**Work instruction**
Report how many lines of the material contain the string "Aquiflexum". Add nothing beyond the number.

**Dataset content**
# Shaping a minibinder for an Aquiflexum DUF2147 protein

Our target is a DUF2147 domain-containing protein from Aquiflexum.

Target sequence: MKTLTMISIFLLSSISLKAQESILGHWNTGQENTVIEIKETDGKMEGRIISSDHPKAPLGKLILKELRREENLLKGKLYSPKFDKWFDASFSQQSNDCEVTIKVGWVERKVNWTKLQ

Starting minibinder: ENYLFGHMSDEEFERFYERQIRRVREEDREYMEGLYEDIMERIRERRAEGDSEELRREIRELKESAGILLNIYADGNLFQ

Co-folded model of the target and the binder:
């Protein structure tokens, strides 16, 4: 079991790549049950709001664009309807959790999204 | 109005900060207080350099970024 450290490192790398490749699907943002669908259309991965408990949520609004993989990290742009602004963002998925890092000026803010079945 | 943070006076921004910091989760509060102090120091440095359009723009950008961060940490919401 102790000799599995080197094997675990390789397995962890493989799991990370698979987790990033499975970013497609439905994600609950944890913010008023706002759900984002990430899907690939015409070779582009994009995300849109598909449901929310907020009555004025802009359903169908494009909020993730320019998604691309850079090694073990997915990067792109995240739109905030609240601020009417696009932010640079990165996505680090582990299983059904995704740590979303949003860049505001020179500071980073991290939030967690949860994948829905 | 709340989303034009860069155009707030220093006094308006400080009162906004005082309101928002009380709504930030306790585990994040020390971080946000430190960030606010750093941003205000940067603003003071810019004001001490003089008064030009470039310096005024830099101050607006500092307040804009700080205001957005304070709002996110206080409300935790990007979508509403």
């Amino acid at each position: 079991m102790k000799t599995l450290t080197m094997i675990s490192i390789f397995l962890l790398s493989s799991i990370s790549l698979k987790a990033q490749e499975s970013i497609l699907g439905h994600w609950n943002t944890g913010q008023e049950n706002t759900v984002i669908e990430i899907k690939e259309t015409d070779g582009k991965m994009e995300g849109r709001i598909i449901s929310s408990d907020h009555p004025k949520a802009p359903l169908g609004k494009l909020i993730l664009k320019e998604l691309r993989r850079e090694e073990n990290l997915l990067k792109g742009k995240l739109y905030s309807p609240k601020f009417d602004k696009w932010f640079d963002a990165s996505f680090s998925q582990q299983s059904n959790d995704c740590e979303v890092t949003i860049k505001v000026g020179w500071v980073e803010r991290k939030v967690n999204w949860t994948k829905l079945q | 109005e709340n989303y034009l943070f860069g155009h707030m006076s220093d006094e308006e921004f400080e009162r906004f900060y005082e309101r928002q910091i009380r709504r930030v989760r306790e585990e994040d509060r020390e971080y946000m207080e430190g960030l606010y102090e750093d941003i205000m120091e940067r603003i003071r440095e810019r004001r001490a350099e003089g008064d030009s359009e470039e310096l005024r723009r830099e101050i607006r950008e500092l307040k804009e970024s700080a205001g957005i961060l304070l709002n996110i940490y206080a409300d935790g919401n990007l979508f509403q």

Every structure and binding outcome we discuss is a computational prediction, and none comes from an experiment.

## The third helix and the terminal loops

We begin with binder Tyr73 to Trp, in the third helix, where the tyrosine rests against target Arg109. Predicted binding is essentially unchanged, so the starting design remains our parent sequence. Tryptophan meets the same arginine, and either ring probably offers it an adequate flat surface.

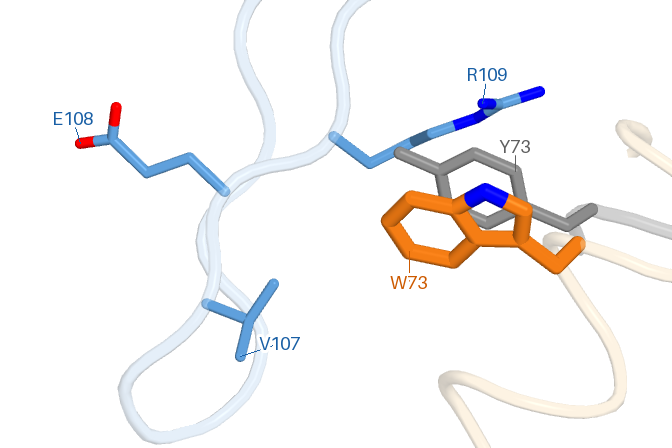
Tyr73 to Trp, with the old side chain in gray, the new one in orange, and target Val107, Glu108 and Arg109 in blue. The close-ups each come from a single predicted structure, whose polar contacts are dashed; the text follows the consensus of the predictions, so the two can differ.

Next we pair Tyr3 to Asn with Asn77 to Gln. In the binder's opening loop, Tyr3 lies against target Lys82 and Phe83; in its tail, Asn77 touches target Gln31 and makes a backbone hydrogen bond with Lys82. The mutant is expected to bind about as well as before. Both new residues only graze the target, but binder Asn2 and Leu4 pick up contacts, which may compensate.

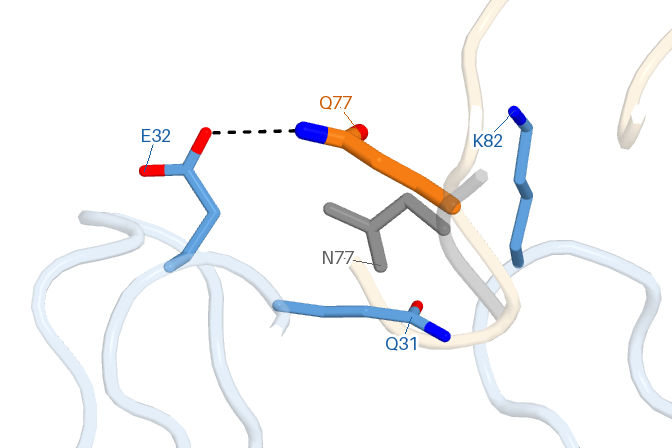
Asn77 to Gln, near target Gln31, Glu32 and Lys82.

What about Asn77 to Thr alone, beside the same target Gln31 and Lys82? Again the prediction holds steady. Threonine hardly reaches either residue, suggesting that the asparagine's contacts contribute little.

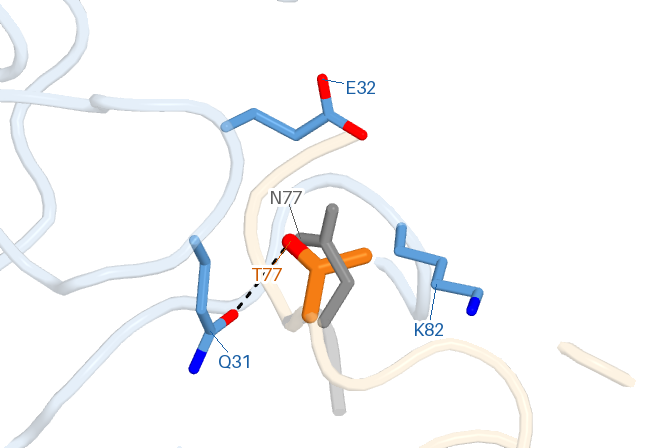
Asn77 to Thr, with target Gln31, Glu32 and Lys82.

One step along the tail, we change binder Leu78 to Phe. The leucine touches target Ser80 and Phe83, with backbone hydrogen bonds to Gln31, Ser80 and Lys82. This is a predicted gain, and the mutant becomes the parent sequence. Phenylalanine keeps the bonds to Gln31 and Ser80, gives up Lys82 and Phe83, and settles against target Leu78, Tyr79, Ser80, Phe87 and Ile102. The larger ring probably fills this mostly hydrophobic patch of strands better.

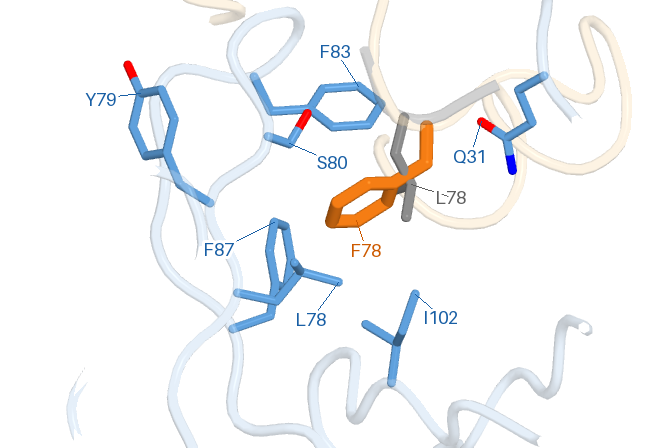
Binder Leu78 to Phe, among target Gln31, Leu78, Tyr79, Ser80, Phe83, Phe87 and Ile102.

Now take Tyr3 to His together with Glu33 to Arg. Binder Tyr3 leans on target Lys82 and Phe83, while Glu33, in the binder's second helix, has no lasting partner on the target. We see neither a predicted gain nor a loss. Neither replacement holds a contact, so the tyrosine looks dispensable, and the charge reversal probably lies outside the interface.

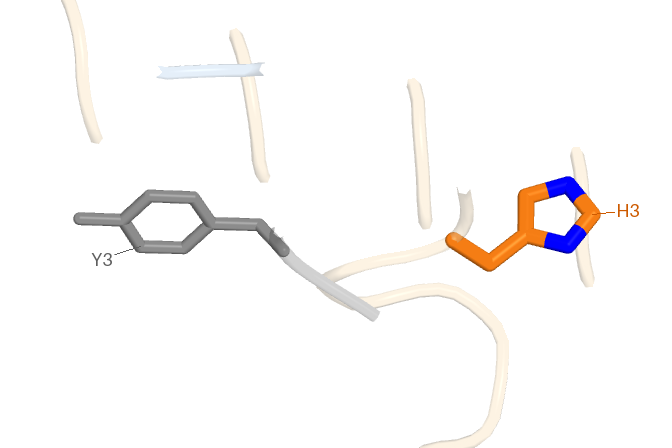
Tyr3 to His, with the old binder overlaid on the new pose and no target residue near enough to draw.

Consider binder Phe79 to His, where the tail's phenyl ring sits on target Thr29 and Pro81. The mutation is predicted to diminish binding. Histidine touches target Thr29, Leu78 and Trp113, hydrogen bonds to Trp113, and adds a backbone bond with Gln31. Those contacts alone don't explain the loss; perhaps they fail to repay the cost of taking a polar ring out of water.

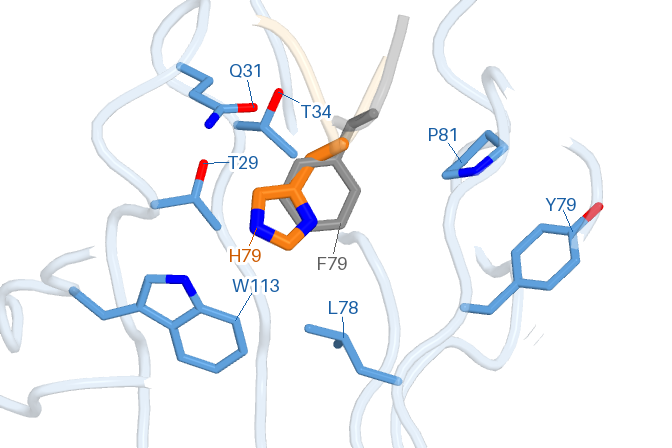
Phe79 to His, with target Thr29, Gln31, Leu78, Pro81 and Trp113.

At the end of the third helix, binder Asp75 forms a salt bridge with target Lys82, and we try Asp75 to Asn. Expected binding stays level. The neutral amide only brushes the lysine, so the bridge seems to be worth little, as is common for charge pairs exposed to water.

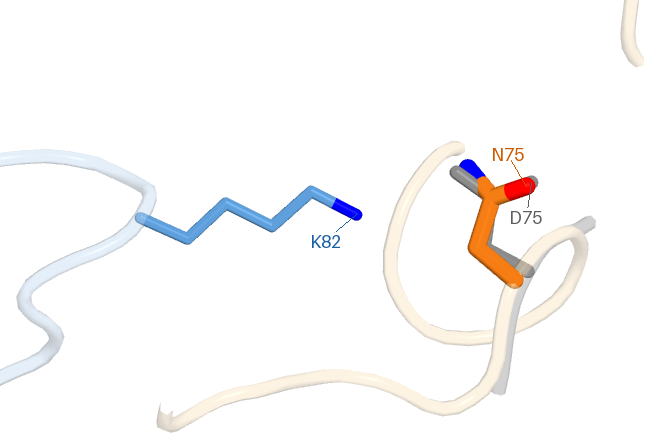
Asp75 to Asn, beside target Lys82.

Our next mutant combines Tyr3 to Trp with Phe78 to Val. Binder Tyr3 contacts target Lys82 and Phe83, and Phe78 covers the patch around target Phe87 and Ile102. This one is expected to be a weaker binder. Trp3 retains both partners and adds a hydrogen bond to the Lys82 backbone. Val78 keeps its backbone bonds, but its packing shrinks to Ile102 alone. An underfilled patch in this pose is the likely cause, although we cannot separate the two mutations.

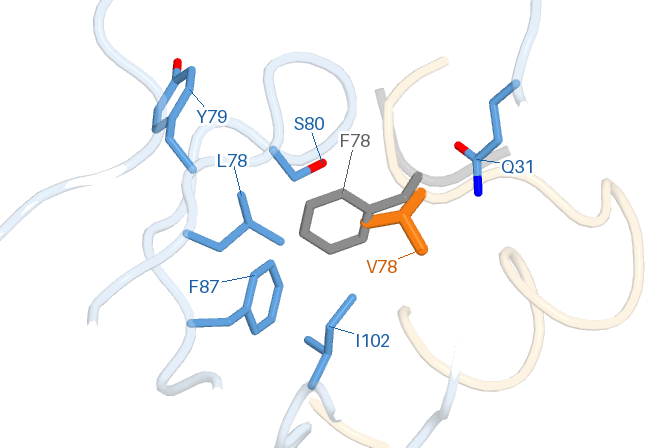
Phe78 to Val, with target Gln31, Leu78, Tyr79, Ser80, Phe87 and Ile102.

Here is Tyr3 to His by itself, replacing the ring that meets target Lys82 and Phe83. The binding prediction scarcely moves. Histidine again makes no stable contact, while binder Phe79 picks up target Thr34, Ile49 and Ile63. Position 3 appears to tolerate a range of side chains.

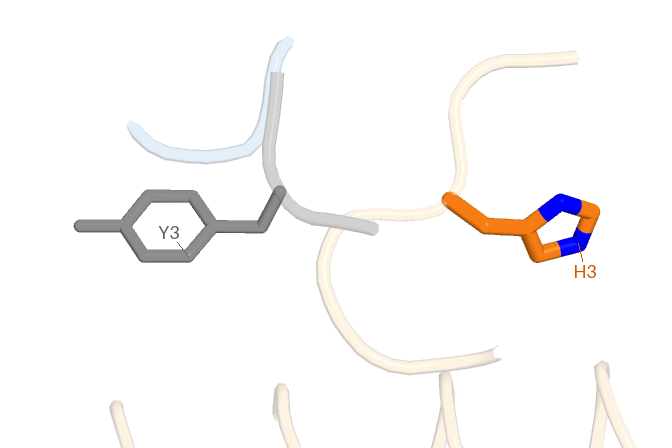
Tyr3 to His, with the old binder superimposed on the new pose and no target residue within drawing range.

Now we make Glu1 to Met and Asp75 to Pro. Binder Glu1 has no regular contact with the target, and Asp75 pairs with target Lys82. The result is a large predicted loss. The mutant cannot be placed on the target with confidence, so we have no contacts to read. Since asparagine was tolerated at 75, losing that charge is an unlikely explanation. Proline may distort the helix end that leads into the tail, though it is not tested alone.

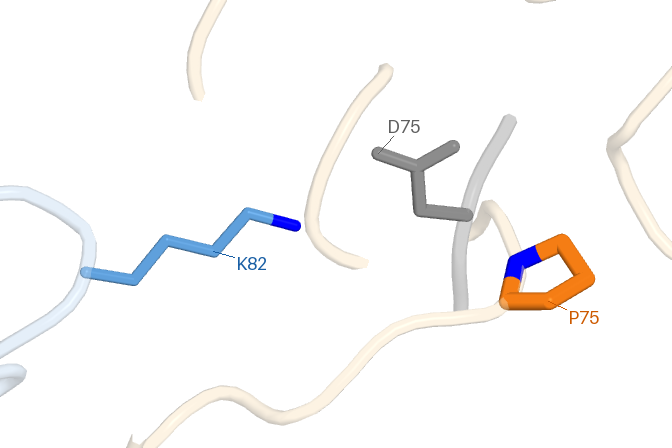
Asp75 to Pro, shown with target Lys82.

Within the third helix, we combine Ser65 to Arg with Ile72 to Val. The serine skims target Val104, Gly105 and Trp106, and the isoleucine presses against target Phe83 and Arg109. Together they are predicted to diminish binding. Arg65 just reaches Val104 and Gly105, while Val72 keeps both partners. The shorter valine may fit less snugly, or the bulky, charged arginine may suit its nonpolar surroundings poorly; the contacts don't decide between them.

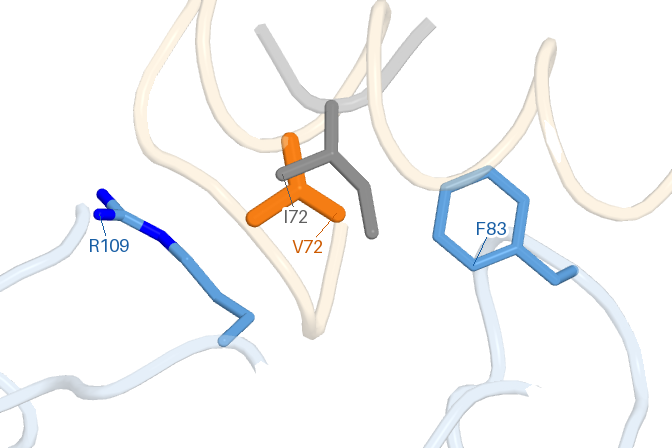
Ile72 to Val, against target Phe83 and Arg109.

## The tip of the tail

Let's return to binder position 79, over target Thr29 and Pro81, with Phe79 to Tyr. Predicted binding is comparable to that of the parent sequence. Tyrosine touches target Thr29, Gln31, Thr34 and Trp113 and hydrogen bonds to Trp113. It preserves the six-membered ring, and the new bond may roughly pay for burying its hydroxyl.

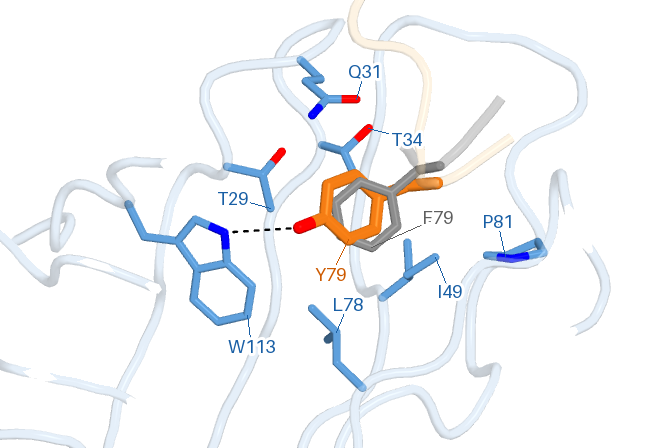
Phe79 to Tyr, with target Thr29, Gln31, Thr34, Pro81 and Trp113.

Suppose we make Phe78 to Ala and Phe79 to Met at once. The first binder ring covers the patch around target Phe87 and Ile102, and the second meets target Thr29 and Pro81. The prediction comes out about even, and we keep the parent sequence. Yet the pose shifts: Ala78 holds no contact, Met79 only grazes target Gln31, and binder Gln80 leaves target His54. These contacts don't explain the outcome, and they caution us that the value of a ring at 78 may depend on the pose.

**Finished task**
2